***** INFORMATION PROVIDED *****

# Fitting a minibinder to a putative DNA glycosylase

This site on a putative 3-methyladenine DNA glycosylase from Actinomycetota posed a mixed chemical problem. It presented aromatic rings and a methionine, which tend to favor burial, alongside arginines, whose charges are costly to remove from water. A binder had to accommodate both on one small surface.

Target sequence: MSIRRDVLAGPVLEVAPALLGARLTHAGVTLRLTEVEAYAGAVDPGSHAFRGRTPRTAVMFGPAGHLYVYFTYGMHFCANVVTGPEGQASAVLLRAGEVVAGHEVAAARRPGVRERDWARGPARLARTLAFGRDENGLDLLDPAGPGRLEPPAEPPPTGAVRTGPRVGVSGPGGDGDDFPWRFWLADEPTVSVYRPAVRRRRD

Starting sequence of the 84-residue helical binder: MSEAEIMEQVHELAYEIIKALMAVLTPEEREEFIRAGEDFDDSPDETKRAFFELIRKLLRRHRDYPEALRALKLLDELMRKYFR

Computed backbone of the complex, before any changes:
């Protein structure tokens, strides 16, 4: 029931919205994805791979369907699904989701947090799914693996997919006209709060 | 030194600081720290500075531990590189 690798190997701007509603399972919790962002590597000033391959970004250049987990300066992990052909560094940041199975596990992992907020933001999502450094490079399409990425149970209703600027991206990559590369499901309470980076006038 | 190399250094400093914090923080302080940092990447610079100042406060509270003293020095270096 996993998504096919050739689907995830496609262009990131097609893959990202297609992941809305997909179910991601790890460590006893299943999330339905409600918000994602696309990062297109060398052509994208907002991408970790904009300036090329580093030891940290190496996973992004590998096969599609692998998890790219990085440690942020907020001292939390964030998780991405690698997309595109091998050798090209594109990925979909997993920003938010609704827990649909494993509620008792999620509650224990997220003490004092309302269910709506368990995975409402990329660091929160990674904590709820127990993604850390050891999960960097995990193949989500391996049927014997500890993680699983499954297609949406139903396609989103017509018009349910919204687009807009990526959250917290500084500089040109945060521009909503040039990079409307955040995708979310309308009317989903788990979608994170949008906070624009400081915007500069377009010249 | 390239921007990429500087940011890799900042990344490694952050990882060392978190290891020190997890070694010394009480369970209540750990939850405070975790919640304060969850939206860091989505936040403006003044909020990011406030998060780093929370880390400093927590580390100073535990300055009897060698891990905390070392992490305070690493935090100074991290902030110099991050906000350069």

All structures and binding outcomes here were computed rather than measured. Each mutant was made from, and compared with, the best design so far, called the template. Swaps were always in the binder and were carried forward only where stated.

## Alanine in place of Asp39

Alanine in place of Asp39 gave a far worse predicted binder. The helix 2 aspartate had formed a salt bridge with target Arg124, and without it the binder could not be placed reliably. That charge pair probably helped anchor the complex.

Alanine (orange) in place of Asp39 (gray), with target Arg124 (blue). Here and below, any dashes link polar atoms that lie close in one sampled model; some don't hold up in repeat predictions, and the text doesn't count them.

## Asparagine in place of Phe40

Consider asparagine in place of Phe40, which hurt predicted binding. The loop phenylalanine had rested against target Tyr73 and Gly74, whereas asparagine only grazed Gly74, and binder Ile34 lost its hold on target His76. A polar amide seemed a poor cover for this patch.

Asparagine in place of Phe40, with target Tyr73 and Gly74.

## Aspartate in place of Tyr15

*****
***** INFORMATION PROVIDED *****

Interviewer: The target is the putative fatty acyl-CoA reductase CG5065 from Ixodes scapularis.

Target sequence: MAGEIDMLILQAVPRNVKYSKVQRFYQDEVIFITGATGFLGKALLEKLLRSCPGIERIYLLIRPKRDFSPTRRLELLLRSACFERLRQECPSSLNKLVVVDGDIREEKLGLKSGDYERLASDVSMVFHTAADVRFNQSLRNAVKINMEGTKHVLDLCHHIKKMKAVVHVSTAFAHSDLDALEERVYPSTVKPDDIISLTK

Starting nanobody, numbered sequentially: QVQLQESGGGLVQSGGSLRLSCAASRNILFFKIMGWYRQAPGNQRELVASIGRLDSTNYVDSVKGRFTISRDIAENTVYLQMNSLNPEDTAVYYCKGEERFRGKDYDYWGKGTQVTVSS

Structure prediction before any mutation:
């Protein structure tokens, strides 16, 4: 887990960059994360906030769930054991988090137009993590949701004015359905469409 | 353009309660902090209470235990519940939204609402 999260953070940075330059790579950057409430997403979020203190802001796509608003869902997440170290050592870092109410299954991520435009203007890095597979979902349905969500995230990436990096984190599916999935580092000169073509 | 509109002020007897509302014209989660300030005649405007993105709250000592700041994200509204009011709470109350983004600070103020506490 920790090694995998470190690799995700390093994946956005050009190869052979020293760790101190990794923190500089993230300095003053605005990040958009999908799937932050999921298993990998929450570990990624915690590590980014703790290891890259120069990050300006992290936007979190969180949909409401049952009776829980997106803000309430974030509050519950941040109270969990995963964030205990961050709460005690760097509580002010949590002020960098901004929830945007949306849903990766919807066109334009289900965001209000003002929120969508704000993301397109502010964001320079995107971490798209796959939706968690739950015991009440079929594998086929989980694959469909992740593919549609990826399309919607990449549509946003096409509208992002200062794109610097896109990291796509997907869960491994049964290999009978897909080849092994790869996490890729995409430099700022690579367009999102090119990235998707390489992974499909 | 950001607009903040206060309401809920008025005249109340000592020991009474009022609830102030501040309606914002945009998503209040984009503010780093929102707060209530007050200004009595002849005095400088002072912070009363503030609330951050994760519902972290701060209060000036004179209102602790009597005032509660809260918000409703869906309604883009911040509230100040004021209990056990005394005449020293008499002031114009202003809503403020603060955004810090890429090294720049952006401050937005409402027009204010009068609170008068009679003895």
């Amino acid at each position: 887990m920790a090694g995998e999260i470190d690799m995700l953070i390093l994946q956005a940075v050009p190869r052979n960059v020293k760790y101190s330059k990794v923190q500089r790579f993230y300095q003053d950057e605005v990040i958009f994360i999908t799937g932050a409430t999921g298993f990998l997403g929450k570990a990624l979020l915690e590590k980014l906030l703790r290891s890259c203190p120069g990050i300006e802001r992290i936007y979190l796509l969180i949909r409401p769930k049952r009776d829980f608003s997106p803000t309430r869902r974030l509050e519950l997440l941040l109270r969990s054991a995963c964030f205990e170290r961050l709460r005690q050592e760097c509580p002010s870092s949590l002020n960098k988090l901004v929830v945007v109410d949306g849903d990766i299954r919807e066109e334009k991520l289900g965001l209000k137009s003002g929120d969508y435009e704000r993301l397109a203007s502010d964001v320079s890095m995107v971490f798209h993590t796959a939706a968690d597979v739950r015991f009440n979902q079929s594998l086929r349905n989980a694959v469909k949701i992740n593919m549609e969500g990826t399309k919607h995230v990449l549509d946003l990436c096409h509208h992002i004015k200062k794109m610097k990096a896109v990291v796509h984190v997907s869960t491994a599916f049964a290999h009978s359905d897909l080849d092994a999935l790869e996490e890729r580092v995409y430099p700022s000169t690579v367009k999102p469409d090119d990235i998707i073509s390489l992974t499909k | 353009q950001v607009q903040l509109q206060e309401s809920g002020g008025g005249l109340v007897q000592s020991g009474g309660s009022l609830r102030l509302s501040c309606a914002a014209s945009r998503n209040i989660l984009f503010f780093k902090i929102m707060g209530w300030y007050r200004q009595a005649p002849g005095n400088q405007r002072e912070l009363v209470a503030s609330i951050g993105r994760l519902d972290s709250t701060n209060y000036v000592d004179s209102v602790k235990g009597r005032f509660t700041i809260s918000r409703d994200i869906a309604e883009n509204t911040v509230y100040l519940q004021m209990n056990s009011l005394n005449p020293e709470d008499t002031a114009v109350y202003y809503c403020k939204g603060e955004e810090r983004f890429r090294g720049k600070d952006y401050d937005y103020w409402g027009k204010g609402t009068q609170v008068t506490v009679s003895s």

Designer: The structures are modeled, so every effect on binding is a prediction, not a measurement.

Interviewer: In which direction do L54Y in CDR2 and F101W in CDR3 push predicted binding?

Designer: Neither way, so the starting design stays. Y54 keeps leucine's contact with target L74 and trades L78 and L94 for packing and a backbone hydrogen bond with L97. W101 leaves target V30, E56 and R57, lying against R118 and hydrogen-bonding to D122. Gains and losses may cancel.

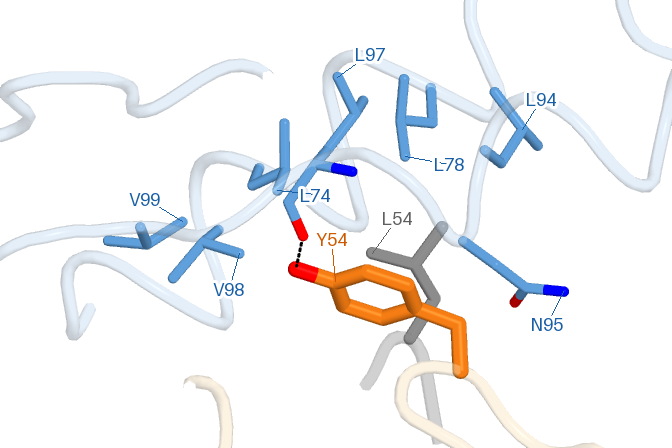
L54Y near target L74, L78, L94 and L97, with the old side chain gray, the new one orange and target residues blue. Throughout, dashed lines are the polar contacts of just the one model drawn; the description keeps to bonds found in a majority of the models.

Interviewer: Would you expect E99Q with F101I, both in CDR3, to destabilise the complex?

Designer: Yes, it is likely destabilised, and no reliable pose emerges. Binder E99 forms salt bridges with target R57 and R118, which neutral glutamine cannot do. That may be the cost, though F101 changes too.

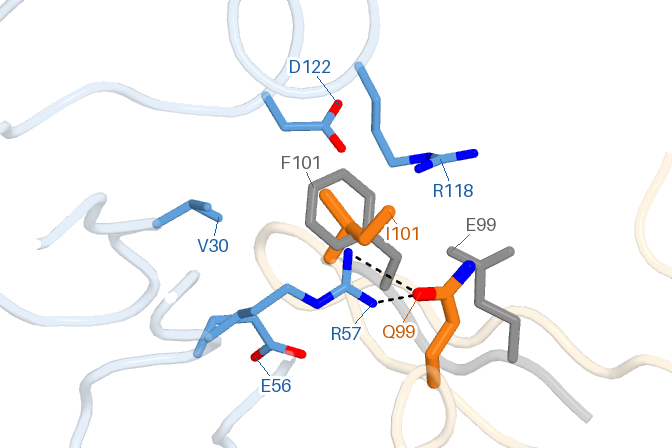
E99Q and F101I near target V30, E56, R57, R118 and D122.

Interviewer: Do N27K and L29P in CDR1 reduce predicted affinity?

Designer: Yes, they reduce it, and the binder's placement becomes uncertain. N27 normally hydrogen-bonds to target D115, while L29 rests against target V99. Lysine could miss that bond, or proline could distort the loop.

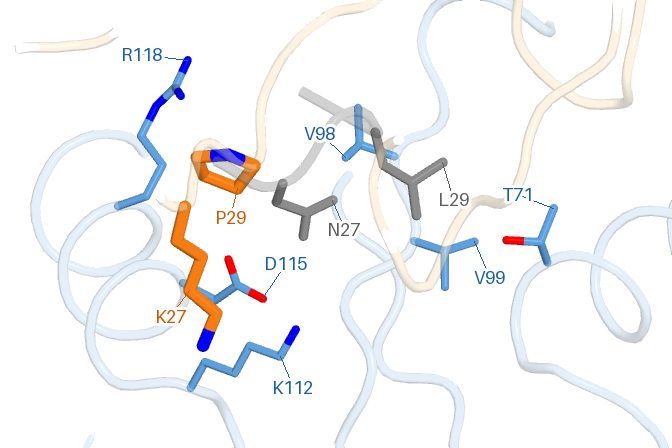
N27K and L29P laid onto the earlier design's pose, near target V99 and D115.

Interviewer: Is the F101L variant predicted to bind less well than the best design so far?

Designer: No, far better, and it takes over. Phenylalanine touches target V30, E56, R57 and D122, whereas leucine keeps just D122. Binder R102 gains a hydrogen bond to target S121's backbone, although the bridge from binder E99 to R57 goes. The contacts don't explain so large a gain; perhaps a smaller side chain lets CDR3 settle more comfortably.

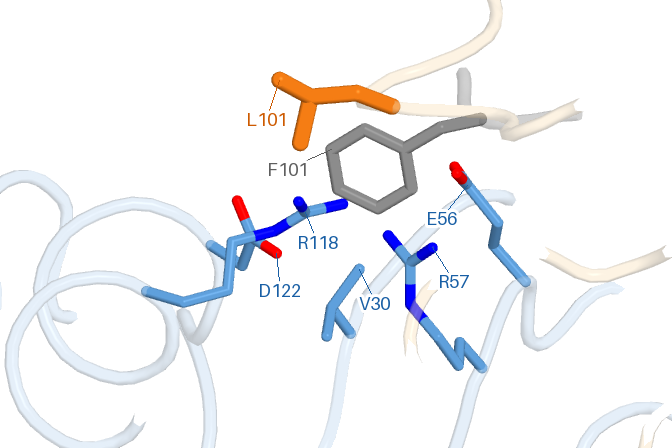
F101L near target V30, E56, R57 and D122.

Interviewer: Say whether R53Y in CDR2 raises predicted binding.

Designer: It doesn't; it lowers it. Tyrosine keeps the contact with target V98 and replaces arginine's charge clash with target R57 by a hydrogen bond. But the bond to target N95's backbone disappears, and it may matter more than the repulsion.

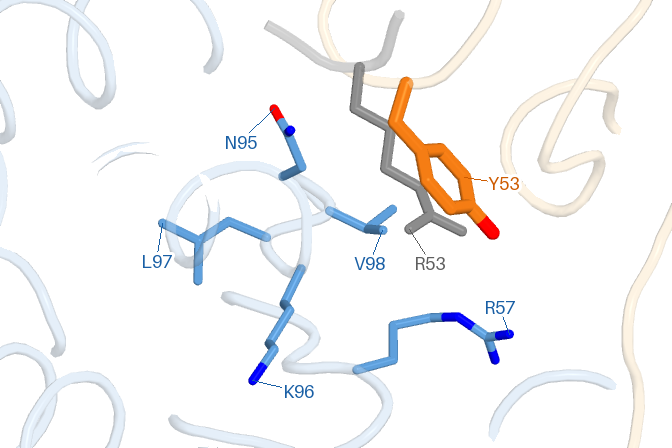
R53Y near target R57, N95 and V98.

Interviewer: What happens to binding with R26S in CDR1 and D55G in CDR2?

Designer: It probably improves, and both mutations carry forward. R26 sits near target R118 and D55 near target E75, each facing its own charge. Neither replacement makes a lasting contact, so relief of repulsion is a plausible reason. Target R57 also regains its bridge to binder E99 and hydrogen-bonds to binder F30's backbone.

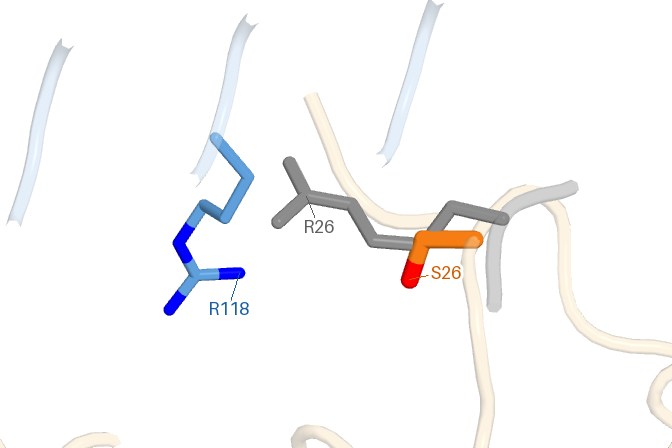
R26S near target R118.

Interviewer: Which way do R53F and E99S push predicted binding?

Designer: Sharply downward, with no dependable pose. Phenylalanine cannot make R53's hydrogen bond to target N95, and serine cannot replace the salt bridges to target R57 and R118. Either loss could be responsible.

*****

[EXERCISE GOAL]:
State how many lines above include the word "orange", and nothing more.

[ANSWER BOX]:
2